Weigel

How to Cover the Tea Party: NYT (Wrong) versus WaPo (Right)

It’s 2011 now, so can the mainstream media stop publishing/airing stories about “what the Tea Party thinks” that don’t actually explain what the Tea Party thinks? Exhibit A: The Kate Zernike story that ran on A1 of the New York Times over the weekend. Headline: “Tea Party Activists Angry at G.O.P. Leaders.” The proof: Two people. Two. First:

“Do I think that they’ve recognized what happened on Election Day? I would say decisively no,” said Mark Meckler, a co-founder of Tea Party Patriots, which sent its members an alert last month urging them to call their representatives to urge them to “stop now and go home!!” 

Second:

Judson Phillips, the founder of Tea Party Nation, a social-networking Web site, declared after the approval of the arms-control treaty that “the G.O.P. has caved.” Mr. Phillips, too, had urged his members to inundate their lawmakers with phone calls, e-mails and faxes urging them to stop considering legislation. “Give them no rest until they are out of town,” he wrote.

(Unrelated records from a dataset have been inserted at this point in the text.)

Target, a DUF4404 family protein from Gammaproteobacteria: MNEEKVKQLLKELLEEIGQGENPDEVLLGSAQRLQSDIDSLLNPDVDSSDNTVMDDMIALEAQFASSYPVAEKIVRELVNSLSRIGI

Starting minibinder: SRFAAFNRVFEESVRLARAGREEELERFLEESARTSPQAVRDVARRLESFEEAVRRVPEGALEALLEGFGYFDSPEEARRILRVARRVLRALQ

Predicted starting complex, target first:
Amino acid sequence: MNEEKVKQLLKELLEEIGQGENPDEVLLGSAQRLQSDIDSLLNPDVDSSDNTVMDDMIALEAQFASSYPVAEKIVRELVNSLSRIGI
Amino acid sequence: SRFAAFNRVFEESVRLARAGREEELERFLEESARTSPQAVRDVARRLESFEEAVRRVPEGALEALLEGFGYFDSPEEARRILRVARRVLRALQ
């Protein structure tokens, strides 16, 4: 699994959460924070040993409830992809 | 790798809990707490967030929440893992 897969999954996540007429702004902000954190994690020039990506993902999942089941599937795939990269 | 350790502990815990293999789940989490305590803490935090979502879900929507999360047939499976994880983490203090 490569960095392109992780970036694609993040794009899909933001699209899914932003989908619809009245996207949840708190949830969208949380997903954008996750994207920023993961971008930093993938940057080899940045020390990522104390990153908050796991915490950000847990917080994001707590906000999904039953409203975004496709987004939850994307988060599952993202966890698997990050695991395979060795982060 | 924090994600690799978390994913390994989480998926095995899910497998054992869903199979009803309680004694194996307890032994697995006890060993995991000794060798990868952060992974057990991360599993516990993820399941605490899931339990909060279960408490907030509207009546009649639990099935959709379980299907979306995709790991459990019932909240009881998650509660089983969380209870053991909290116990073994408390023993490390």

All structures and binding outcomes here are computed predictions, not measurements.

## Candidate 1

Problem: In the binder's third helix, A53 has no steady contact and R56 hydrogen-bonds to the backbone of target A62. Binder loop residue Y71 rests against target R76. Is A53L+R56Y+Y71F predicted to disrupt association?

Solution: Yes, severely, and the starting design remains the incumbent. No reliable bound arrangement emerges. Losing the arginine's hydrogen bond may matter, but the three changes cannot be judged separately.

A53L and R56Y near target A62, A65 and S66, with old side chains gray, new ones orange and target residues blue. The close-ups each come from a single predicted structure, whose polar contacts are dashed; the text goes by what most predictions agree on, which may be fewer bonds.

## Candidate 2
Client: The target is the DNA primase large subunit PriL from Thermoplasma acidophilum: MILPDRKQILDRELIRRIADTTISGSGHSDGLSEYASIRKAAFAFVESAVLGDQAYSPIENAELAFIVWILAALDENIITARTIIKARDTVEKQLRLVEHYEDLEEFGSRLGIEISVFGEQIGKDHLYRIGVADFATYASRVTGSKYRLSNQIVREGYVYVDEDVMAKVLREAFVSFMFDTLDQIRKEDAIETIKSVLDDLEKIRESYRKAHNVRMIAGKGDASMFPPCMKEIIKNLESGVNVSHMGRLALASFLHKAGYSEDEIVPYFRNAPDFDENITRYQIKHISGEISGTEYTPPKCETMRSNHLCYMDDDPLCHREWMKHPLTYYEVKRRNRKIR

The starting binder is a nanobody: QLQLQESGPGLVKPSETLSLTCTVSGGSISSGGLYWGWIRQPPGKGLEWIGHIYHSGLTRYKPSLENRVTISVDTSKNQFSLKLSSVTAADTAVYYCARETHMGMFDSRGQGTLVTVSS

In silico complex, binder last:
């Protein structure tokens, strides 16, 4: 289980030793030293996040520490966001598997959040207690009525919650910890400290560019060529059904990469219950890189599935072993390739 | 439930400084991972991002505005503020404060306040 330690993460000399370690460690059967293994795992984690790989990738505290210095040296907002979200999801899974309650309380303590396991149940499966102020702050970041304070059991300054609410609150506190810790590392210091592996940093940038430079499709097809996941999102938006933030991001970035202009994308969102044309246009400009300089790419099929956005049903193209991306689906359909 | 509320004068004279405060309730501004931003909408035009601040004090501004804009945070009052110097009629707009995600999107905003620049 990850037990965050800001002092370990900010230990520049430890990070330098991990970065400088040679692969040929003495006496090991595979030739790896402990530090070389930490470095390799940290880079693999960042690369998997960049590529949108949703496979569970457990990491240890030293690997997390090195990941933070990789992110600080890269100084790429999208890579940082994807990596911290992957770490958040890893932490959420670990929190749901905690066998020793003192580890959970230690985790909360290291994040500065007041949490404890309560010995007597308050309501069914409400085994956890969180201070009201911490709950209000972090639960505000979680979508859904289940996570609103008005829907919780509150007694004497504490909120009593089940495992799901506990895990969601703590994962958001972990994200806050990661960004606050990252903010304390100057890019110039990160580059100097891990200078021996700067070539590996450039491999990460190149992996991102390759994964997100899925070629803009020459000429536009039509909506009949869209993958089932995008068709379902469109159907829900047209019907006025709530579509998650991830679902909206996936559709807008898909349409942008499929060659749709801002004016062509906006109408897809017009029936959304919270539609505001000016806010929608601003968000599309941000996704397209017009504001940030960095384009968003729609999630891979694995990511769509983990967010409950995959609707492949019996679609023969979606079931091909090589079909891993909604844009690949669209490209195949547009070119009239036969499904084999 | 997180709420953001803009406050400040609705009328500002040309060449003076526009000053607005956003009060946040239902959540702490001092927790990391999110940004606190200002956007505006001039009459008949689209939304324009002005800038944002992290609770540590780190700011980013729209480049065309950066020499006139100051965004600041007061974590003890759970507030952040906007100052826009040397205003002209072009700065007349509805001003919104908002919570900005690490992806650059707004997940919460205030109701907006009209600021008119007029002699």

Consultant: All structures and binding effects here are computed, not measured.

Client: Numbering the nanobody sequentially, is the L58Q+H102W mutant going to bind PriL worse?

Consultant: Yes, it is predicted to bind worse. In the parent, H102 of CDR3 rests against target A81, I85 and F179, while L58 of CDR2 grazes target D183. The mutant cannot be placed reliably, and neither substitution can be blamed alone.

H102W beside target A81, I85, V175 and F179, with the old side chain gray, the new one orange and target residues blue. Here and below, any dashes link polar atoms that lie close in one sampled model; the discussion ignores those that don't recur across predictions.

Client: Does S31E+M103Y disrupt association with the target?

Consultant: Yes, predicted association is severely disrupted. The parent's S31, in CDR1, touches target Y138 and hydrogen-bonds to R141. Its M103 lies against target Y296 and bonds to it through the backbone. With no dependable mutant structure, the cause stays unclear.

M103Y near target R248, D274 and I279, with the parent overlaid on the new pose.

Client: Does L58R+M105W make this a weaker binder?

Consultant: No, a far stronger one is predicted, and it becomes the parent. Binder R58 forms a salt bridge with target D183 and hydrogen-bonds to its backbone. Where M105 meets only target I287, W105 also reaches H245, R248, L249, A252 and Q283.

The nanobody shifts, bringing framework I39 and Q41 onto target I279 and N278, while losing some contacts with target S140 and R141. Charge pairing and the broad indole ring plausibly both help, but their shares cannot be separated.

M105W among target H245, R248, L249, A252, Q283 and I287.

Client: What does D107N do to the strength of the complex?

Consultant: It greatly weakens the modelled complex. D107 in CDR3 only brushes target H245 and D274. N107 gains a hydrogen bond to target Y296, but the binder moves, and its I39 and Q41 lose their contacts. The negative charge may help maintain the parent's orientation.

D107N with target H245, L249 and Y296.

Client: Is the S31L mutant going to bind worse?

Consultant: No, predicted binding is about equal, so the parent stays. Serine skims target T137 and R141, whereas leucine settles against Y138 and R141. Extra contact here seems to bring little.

We’ve dealt with Judson Phillips in this space before. He speaks loudly and carries a twig . Meckler and Phillips are doing what you’d expect political activists to do, and pressure Congress to behave the way they want them to behave. But there is absolutely no evidence that their critiques of Republicans represent a larger “anger” from Tea Party activists. After the tax cut deal passed, without the support of Sarah Palin or Tea Party Patriots, 75 percent of Tea Party activists told CNN pollsters that the deal was good enough for them. As Zernike points out, Tea Party candidates will actually be judged by the commitment they signed during the campaign.

Compare Zernike’s dial-a-quote report to the superb dispatch Amy Gardner filed for the Washington Post over the holiday weekend. It’s not a quickie story. It’s a profile of Gena Bell, an Ohio activist who joined the Tea Party movement in early 2009, was absorbed into Americans for Prosperity and Republican campaigns, and discovered the dark, shallow side of libertarian activism before being offered a job by Chris Monzel, a county commissioner she helped elect.

Over dinner at CasaMagna’s Argentinian steakhouse, Bell choked back tears as she thought about what would come of the Eastern Hills Community Tea Party if she stepped aside. She fretted about losing the independence she relished as a tea party volunteer - and her credibility as a soldier in this outsider’s army. But she also doubted whether the movement could remain a scruffy rebel force much longer.

There have been signs, even among the local organizations she has worked with, that the tea party is suffering growing pains. People sometimes swoop in and want to take charge. Bell doesn’t do well with those top-down groups, the ones in which a clique wants to call the shots. But maybe that is where the movement is headed - with more opportunity comes more opportunists.

“I’m really struggling,” Bell told Thomas. “This last year has been amazing. This whole thing, it’s the first time in my entire life I’ve ever felt this way, like I really made a difference to do good. Am I still going to make a difference?”

Bell will know soon enough - she took the job with Monzel.

This isn’t a movement of figureheads who produce good quotes. It’s a movement of several million frustrated people in tough economic straits.